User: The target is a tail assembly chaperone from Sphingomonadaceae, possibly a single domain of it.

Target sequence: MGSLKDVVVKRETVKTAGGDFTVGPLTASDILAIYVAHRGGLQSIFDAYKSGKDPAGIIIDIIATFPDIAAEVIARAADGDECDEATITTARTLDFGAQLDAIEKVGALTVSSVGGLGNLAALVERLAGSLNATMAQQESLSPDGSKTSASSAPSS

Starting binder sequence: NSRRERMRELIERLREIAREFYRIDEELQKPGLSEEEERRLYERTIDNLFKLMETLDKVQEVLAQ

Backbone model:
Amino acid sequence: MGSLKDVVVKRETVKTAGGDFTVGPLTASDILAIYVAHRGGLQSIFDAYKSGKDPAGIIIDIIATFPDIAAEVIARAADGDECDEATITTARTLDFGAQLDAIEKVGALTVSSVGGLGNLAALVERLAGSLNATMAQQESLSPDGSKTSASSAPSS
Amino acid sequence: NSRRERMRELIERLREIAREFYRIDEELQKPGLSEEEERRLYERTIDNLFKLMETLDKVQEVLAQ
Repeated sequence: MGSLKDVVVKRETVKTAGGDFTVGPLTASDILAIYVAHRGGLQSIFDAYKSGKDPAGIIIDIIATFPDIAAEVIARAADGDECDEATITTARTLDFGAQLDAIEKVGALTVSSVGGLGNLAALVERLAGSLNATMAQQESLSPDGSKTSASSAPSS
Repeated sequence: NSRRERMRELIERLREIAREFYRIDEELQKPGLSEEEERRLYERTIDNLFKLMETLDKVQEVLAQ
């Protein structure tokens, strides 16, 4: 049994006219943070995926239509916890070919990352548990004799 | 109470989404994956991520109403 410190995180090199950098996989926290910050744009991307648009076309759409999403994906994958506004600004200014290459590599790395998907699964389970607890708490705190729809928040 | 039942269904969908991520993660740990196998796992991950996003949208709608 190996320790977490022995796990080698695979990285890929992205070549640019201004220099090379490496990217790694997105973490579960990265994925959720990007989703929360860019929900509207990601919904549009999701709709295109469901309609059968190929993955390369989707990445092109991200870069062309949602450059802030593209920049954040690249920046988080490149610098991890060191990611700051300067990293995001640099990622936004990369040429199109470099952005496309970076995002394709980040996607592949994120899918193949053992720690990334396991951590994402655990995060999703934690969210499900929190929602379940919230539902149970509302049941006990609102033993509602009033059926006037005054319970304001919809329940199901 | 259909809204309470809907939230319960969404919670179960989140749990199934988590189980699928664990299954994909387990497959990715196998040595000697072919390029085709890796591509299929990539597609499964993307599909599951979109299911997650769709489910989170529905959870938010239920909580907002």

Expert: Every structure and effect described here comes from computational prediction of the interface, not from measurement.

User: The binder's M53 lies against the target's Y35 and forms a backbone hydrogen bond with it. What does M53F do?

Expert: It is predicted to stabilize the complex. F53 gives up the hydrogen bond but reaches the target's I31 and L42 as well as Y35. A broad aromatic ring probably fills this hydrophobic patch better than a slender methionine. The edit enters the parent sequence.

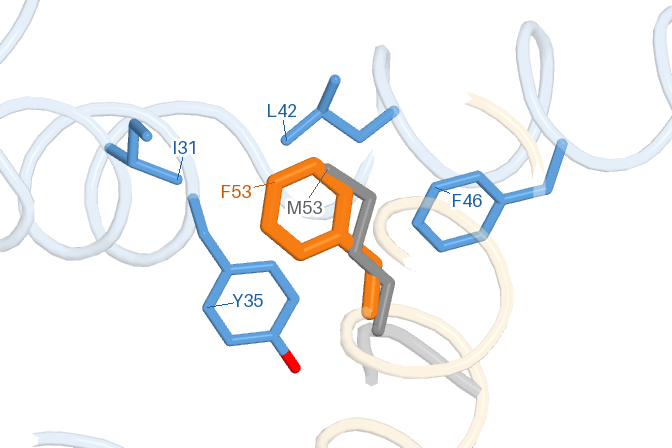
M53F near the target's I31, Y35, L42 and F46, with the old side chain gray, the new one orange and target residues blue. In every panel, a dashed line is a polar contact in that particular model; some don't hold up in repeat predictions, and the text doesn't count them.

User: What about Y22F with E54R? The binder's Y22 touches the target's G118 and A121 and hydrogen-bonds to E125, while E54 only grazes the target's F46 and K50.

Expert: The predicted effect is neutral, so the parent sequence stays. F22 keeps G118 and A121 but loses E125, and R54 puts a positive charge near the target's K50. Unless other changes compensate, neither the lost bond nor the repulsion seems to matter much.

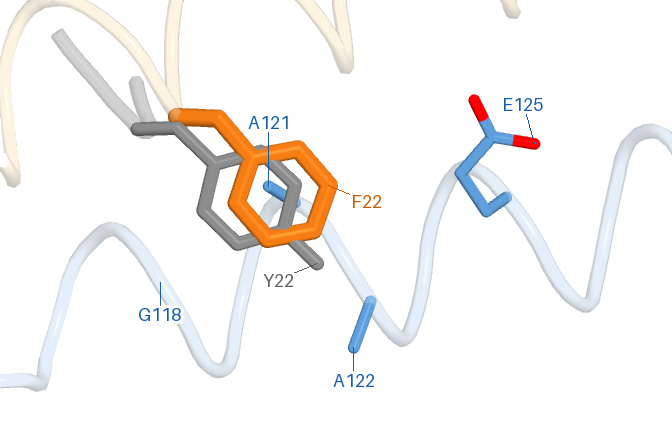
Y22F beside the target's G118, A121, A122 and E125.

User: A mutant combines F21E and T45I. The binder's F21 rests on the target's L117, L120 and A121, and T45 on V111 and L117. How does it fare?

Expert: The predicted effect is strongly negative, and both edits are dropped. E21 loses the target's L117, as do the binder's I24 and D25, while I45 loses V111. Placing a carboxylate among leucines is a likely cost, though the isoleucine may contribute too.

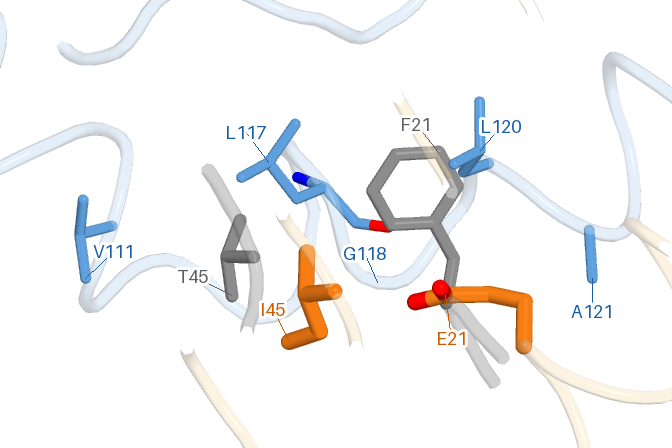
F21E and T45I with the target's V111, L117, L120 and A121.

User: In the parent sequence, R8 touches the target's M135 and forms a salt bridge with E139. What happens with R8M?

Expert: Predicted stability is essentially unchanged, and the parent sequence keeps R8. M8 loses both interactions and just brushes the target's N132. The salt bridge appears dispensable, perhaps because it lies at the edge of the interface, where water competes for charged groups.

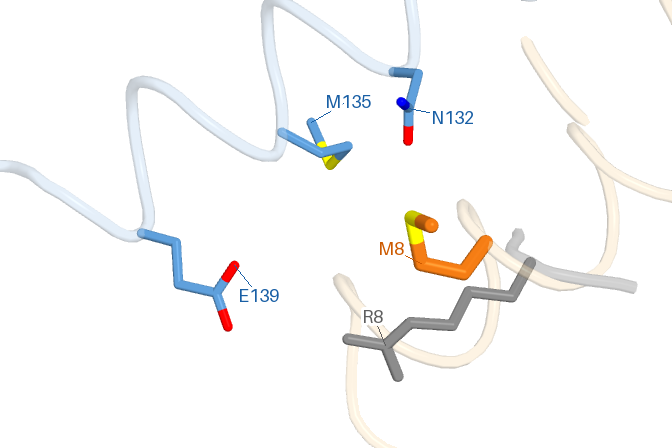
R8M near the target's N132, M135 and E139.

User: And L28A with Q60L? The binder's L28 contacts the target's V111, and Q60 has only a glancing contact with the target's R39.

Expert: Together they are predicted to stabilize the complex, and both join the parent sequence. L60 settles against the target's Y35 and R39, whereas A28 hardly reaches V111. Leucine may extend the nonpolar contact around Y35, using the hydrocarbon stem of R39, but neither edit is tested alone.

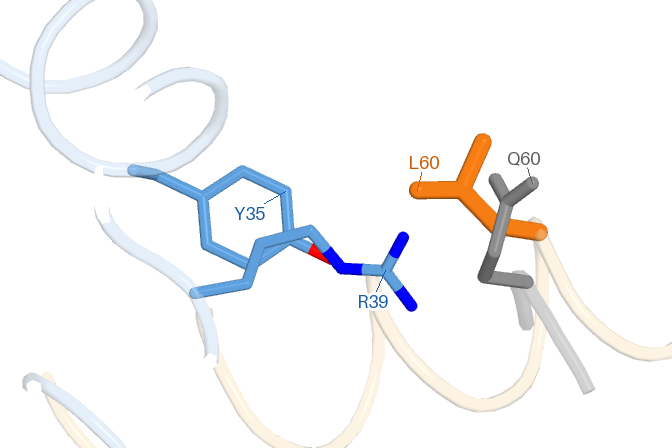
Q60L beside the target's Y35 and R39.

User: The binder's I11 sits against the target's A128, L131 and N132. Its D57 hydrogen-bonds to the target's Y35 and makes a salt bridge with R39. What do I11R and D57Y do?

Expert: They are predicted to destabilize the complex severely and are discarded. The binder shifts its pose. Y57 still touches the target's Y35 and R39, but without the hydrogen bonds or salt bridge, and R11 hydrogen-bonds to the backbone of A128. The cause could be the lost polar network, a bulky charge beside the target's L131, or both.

········

#### PROBLEM TO SOLVE
Show the lines of the data that hold the word "model".

#### TASK ANSWER
Backbone model:
M53F near the target's I31, Y35, L42 and F46, with the old side chain gray, the new one orange and target residues blue. In every panel, a dashed line is a polar contact in that particular model; some don't hold up in repeat predictions, and the text doesn't count them.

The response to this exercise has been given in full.